• EXERCISE REQUIREMENTS:
Identify all lines of the data containing the string "every" and copy them.

[Entries taken from a collection]

= = = =

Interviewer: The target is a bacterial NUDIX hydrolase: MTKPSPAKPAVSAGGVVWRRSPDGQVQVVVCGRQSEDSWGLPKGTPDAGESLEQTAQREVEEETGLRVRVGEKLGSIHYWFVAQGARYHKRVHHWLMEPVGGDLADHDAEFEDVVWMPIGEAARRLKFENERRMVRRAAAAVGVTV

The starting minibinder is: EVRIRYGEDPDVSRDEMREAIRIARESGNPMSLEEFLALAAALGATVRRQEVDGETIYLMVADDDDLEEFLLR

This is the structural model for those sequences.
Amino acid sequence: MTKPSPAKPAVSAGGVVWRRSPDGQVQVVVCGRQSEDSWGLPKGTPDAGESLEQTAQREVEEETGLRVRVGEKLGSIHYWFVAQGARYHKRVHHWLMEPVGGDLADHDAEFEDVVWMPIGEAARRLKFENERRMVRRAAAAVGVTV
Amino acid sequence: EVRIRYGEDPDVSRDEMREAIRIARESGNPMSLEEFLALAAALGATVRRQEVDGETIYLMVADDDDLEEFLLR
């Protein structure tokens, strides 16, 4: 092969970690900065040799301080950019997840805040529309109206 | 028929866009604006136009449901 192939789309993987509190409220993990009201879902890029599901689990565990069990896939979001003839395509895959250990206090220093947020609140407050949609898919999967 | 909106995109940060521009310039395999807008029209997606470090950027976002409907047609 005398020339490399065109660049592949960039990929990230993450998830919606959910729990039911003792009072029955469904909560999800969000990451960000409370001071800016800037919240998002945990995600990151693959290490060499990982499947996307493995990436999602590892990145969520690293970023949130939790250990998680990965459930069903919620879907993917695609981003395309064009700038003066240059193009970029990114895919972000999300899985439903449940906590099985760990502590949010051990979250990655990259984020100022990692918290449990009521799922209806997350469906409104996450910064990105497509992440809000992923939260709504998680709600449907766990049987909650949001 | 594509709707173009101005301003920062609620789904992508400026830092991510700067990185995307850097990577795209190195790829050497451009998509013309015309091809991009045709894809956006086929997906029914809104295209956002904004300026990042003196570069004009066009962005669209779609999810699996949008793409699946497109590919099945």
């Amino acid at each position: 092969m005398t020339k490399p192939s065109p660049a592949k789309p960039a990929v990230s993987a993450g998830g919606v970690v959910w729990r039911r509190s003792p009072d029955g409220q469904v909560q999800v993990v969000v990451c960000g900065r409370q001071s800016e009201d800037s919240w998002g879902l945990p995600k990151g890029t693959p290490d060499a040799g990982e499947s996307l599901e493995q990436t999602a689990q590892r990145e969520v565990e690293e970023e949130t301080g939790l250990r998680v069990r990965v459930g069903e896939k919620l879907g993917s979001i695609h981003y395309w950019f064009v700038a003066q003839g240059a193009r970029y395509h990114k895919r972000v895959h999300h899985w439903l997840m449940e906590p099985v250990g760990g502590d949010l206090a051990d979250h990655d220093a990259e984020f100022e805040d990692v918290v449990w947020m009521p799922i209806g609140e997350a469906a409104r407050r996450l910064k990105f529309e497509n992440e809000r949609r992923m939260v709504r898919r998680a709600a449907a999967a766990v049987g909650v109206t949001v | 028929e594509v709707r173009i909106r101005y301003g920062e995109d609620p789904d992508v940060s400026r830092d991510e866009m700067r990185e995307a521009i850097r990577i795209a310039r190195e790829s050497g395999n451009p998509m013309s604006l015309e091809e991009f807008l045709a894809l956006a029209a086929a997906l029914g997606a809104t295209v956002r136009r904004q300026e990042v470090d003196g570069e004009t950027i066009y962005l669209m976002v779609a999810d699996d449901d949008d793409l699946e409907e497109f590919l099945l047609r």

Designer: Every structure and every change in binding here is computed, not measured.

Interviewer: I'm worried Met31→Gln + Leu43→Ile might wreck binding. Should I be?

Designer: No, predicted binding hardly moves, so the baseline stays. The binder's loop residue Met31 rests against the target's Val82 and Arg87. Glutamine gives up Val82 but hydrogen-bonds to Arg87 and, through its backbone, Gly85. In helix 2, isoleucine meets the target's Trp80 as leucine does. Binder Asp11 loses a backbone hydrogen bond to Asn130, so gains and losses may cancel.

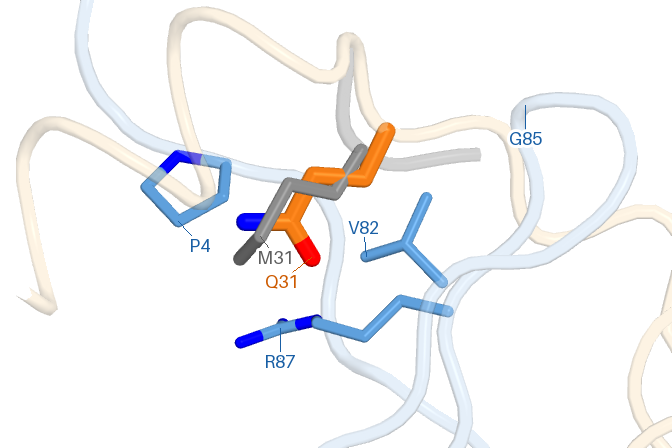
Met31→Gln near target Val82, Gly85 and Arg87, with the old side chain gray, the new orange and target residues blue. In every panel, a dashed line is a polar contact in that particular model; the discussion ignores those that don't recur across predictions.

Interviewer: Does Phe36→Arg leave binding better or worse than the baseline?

= = = =

• EXERCISE SOLUTION:
Designer: Every structure and every change in binding here is computed, not measured.
Met31→Gln near target Val82, Gly85 and Arg87, with the old side chain gray, the new orange and target residues blue. In every panel, a dashed line is a polar contact in that particular model; the discussion ignores those that don't recur across predictions.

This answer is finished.